Seafarers-contracted Overseas Shipholding Group recently posted the following news item. It’s available on the company’s website HERE
Overseas Shipholding Group, Inc. Announces New Bareboat Charter and Completion of Refinancing
TAMPA, Fla.–(BUSINESS WIRE)– Overseas Shipholding Group, Inc. (NYSE:OSG) (“OSG”), a provider of energy transportation services for crude oil and petroleum products in the U.S. Flag markets, announced today that it has entered into a Bareboat Charter Party Agreement with the owner of the vessel known as the Oregon Voyager. OSG will rename the 1999-built U.S. flagged product tanker the Overseas Key West and intends to use this vessel in the U.S. coastwise trade under the Jones Act. The Bareboat Charter extends for 10 years, into 2029. OSG will undertake the vessel’s fourth special survey following the vessel’s expected delivery and expects the vessel to commence commercial operations during the second quarter of 2019.
Sam Norton, OSG’s President and CEO, remarked, “Following closely on our decision to extend all of the leases for our AMSC-owned tankers, the addition of the Overseas Key West to our fleet of Jones Act tank vessels is an important and visible signal of OSG’s continuing commitment to sustaining our leading position in the markets which we serve. The extended duration of this new lease agreement is both an affirmation of our positive outlook for the future as well as a validation of OSG’s reputation as a preferred counterparty in operating Jones Act tank vessels to the high standards demanded by its customers.”
Mr. Norton added, “At current market levels, we expect the Overseas Key West to contribute more than $18 million per annum in time charter equivalent revenue once she enters into service. At this revenue level, we estimate that the Overseas Key West would add approximately $5.5 million in net annual vessel operating contribution, which would be a welcome addition toward building a solid future cash flow profile.”
OSG’s announcement of its new bareboat charter is the latest in a series of transactions previously announced, including:
- The closing on December 21, 2018 of a five-year $325 million term loan credit facility with The Prudential Insurance Company of America and other syndicate lenders (the “Term Loan Refinancing”).

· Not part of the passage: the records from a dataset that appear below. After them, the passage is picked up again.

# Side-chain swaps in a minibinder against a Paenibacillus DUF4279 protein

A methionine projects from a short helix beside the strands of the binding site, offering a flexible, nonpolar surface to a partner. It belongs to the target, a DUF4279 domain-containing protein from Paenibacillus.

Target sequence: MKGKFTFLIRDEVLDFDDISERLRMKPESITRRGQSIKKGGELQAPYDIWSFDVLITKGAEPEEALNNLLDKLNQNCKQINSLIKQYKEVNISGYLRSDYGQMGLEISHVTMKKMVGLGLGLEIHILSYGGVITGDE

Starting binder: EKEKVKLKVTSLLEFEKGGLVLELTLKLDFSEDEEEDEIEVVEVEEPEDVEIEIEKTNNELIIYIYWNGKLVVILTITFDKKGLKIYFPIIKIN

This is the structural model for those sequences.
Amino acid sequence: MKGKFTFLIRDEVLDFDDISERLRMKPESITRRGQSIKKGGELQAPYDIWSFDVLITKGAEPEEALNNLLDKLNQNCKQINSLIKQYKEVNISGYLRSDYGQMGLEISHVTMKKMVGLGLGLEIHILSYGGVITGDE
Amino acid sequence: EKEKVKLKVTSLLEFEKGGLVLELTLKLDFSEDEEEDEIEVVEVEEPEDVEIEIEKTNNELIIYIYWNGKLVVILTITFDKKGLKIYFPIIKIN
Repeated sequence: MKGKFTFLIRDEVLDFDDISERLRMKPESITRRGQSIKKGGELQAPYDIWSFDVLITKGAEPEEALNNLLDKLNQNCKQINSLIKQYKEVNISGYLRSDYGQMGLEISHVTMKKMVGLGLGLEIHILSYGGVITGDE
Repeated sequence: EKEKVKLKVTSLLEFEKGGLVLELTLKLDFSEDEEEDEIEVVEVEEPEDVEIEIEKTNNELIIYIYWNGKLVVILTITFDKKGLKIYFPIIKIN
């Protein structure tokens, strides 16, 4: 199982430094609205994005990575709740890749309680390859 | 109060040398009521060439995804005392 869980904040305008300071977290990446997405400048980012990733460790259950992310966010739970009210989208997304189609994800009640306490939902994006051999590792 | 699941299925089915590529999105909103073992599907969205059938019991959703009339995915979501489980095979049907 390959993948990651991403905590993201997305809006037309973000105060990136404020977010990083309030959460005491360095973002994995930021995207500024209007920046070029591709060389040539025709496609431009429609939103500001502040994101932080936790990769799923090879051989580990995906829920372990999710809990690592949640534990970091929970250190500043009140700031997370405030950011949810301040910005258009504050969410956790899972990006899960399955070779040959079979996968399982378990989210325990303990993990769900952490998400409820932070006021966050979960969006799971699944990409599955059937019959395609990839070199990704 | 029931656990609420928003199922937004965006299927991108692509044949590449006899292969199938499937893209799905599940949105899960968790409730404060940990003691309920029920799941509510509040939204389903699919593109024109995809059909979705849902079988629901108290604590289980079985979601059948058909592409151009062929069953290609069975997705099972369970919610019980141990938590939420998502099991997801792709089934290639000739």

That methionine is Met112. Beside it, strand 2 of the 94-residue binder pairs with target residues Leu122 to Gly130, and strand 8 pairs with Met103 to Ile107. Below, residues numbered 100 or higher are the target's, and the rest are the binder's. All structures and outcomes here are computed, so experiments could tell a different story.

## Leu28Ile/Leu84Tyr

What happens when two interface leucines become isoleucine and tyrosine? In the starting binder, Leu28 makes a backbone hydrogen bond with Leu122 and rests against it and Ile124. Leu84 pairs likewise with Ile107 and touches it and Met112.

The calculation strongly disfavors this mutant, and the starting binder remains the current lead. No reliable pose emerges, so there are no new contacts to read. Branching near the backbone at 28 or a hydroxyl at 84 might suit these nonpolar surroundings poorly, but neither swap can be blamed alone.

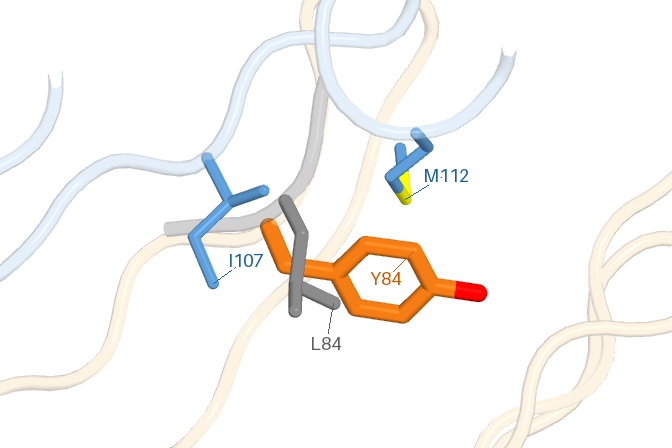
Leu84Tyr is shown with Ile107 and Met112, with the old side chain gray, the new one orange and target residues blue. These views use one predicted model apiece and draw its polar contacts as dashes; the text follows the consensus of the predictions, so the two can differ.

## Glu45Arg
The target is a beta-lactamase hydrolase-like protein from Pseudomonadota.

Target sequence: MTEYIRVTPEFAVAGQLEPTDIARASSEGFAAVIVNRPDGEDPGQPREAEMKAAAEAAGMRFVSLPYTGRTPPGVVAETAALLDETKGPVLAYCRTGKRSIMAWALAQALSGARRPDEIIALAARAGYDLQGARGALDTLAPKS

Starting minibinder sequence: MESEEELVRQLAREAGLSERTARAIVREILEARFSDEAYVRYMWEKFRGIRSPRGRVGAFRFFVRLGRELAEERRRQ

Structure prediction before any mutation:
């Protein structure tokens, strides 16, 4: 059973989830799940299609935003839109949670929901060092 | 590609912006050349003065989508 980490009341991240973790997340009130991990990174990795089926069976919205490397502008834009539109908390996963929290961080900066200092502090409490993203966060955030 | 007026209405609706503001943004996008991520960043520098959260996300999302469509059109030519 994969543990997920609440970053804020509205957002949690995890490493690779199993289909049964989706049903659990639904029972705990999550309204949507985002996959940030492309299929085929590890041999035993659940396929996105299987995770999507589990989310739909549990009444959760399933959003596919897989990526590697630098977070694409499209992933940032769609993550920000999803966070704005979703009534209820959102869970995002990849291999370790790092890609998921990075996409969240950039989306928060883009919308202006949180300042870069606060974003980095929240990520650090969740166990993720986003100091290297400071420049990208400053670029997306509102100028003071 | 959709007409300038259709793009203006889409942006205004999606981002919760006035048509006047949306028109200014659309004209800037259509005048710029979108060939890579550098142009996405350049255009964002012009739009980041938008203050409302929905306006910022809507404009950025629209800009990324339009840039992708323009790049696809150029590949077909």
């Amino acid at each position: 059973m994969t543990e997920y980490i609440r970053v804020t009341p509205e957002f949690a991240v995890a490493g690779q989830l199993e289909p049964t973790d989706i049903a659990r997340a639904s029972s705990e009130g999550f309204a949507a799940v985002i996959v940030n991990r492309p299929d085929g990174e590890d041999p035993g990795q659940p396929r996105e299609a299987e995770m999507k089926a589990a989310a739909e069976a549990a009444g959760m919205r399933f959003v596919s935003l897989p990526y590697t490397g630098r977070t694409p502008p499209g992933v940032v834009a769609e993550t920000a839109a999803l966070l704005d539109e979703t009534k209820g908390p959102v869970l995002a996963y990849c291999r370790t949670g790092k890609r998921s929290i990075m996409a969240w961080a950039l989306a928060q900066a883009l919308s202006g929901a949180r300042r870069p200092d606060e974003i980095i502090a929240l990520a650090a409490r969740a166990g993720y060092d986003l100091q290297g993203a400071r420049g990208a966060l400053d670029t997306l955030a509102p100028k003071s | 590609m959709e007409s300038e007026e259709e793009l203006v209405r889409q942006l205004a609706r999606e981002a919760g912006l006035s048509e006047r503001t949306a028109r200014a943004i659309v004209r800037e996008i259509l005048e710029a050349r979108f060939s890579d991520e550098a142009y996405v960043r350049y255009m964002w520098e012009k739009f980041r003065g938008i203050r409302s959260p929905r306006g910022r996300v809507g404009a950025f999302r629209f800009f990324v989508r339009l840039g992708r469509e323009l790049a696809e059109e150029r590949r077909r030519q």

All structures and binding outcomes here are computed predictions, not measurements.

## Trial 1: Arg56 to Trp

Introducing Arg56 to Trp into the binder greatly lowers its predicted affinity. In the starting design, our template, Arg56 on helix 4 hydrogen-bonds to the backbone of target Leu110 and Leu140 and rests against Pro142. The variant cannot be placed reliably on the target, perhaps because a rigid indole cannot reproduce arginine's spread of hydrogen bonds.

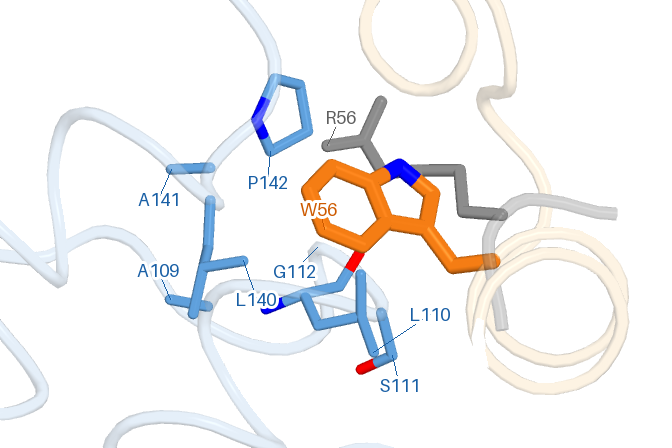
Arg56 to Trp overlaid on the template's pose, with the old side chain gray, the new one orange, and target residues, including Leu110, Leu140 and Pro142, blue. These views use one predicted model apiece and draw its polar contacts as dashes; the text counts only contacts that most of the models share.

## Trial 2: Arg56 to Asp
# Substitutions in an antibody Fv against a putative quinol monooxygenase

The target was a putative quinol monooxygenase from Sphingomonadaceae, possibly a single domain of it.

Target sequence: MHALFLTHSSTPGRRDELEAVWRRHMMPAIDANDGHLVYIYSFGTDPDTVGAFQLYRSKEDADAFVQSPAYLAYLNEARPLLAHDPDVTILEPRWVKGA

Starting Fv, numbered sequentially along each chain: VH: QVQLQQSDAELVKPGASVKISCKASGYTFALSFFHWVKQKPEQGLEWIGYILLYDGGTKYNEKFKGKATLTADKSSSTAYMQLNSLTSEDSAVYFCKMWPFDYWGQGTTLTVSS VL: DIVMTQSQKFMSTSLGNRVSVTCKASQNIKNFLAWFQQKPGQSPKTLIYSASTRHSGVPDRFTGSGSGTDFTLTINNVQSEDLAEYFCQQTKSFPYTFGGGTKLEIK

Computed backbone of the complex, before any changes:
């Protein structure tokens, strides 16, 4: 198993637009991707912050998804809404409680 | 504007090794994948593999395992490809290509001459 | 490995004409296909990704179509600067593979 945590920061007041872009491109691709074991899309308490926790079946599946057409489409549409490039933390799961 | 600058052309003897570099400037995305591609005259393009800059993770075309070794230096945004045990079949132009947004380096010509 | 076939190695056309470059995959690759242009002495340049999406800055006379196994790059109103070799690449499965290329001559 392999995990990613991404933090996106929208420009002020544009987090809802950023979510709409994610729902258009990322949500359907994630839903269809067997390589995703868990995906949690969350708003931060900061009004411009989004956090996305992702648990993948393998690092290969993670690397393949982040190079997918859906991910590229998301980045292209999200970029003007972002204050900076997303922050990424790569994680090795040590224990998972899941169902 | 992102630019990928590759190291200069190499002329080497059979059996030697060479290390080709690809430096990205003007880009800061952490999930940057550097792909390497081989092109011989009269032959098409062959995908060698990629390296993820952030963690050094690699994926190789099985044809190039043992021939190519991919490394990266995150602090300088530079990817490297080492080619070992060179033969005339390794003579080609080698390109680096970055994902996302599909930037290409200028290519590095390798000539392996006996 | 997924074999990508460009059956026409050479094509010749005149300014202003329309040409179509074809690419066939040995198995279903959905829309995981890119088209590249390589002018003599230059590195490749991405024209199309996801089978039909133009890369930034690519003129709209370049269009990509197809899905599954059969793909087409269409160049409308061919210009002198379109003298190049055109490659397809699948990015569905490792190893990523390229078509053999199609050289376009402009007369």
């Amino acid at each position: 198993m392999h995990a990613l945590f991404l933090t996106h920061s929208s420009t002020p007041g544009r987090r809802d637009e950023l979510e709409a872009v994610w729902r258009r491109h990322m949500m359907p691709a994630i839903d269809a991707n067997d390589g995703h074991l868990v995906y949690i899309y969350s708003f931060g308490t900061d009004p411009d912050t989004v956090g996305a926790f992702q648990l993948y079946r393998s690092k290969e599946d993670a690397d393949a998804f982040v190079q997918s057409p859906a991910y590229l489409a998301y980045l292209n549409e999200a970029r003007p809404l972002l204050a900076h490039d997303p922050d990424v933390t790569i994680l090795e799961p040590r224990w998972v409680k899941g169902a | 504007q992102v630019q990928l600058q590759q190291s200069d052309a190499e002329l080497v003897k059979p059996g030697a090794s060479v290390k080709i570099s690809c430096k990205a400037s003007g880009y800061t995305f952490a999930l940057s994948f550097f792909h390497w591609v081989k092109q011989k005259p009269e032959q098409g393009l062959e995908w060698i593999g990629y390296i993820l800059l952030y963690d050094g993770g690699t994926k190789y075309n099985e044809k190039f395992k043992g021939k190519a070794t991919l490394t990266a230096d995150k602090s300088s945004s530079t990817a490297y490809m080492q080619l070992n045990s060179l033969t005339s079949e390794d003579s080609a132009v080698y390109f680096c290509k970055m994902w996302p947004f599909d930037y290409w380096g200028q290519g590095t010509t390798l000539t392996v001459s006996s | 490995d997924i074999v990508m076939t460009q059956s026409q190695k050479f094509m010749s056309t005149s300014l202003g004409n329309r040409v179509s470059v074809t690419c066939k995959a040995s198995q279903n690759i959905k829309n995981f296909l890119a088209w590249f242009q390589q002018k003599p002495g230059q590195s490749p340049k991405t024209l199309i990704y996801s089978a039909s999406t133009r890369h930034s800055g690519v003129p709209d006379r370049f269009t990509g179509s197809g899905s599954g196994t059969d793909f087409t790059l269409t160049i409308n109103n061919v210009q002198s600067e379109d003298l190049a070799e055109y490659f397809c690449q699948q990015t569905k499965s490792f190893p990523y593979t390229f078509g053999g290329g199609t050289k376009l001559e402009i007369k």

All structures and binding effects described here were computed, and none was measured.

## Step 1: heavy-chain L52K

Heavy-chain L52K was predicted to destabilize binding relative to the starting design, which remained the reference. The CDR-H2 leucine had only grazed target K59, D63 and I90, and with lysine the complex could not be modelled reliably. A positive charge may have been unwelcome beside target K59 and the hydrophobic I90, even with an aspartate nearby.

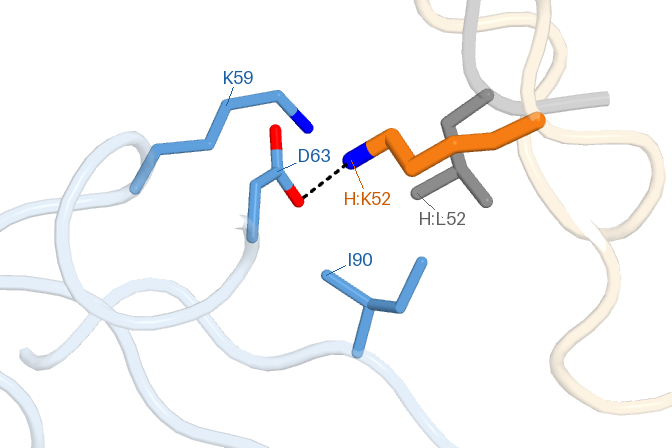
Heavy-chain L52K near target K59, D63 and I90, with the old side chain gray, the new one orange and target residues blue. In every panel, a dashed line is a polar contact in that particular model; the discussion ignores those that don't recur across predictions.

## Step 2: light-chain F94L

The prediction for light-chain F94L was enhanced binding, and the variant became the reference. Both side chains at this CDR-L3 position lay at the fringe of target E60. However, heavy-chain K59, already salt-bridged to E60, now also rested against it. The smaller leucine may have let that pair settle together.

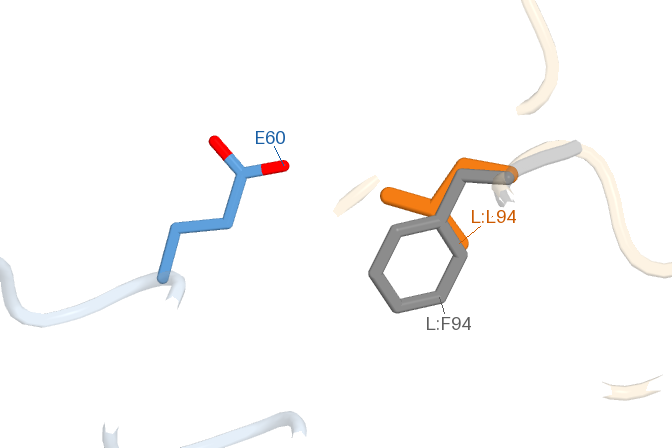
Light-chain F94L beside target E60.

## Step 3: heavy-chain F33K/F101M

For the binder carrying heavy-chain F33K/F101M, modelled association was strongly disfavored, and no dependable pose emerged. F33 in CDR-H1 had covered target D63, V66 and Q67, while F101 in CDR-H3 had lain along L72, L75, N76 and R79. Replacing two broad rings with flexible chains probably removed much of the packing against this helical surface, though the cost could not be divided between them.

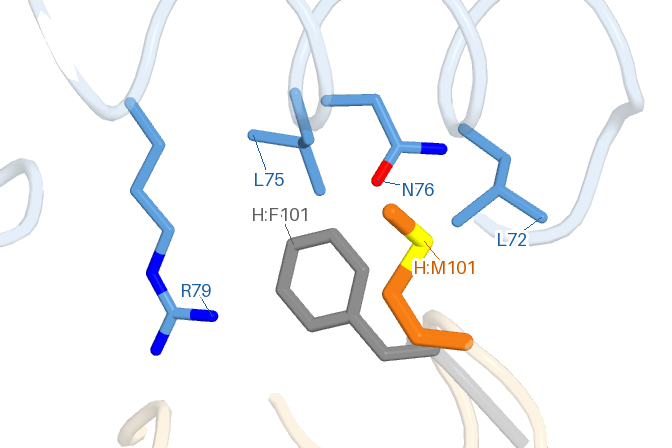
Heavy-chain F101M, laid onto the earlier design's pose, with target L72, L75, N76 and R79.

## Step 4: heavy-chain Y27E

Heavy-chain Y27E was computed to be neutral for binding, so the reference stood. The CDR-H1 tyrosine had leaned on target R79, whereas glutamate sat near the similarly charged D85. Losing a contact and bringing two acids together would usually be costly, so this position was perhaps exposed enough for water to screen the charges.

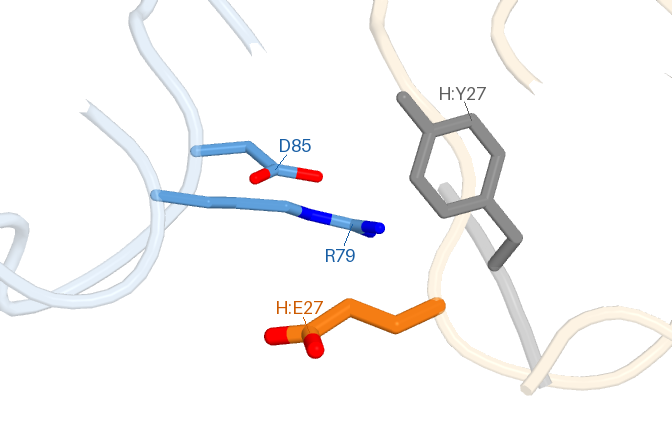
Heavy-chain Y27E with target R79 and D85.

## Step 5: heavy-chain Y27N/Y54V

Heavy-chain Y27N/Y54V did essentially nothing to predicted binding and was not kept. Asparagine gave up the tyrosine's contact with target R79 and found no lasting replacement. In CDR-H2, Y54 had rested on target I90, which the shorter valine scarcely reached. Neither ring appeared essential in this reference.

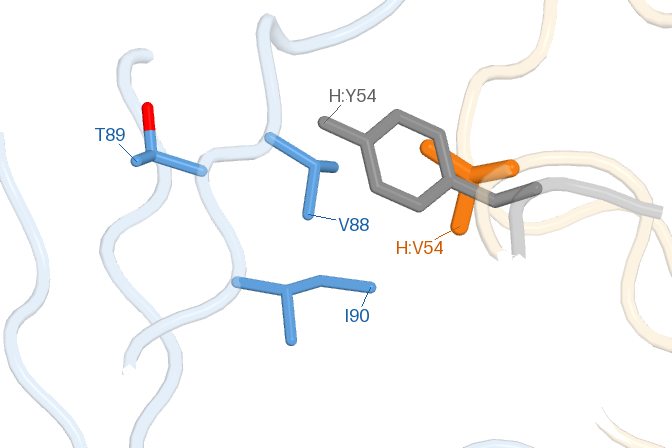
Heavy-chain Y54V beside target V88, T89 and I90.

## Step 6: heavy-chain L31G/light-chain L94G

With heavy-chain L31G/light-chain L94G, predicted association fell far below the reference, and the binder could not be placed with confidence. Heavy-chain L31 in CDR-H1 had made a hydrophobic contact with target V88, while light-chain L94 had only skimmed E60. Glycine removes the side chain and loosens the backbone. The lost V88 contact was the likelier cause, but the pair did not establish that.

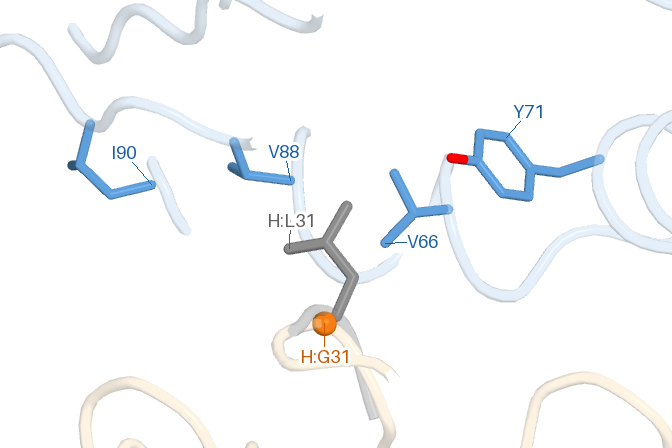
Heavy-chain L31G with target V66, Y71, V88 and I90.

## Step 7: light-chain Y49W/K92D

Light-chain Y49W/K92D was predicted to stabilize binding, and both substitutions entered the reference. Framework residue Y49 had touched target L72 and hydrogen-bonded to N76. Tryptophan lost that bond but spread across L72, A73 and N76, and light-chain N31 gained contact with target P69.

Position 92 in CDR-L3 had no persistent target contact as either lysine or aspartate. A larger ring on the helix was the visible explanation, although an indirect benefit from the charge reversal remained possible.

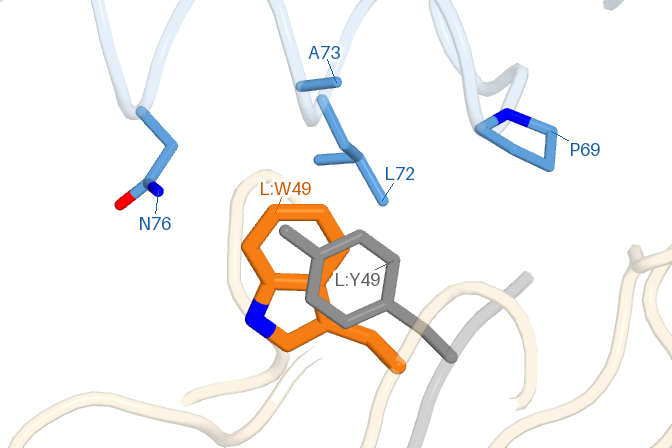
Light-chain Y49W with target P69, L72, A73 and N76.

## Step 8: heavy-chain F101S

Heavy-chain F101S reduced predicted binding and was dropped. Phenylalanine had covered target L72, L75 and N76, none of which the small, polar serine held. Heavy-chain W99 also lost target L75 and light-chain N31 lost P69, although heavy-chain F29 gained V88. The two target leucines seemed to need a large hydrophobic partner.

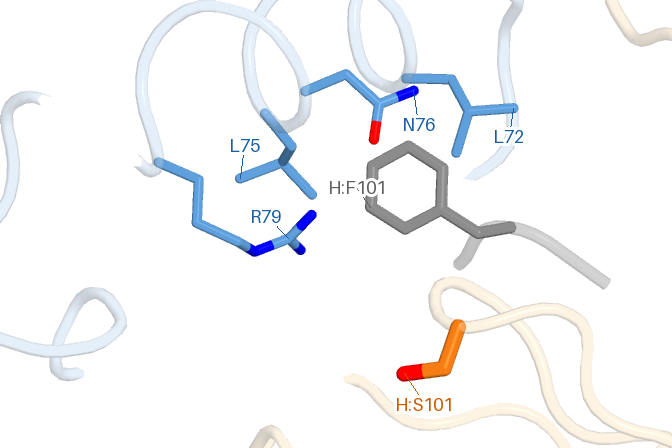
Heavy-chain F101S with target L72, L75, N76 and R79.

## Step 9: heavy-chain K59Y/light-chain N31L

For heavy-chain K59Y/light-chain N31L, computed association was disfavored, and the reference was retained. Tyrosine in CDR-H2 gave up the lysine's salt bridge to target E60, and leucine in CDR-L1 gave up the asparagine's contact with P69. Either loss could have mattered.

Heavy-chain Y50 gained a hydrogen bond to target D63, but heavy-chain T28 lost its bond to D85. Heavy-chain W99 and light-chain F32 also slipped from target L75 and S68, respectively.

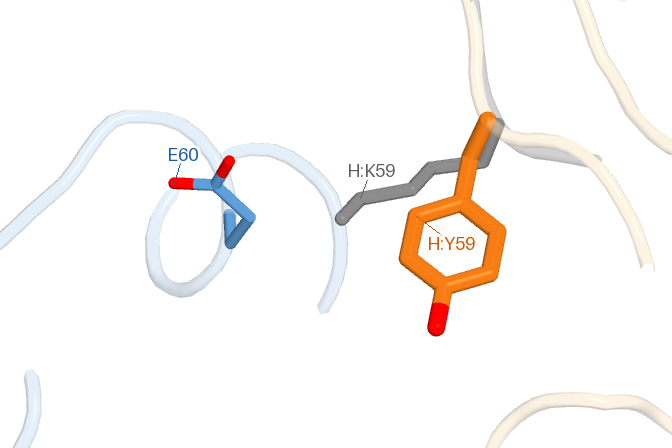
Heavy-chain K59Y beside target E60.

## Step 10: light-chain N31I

OSG’s subsidiary, OSG Bulk Ships, Inc. (“OBS”) and certain of OBS’s subsidiaries obtained this new loan facility to refinance and replace its existing term loan facility, which was fully repaid as a result of the Term Loan Refinancing.
- In connection with The Term Loan Refinancing, the amendment and extension of its secured asset-based revolving loan facility with Wells Fargo Bank, N.A. The amendment reduced the maximum credit line available from $75 million to $30 million and extended the term through August 2, 2019. The amendment also reduced the number of vessels serving as collateral.
- The extension of OSG’s bareboat charter agreements with American Shipping Company ASA (“AMSC”) for nine vessels currently under charter from AMSC. Charter agreements for five of the vessels were extended for additional three-year terms, commencing in December 2019 and ending in December 2022. The charter agreements for the other four vessels were extended for one-year terms commencing in December 2019 and ending in December 2020. OSG previously exercised its option to extend its charter for the tenth vessel that it leases from AMSC, extending that charter into 2025. As a result, all 10 bareboat charter agreements with AMSC have now been extended for additional periods.
- The completion on November 19, 2018 of a financing from Wintrust Commercial Finance, a division of Wintrust Asset Finance Inc., in the amount of $27,500,000, which is secured by first preferred ship mortgages on the Overseas Mykonos and Overseas Santorini and a guaranty from OSG.
“We had a busy and highly productive fourth quarter,” commented Dick Trueblood, Vice President and CFO of OSG. “Having extended the maturities of all of our material liabilities and having resolved any perceived uncertainty regarding the future deployment of our principal revenue generating assets, we believe that we have enhanced the future visibility of our cash flow streams. We are optimistic that this improved visibility will highlight the value-generating prospects of our business model and provide us with the capability to pursue additional growth opportunities.”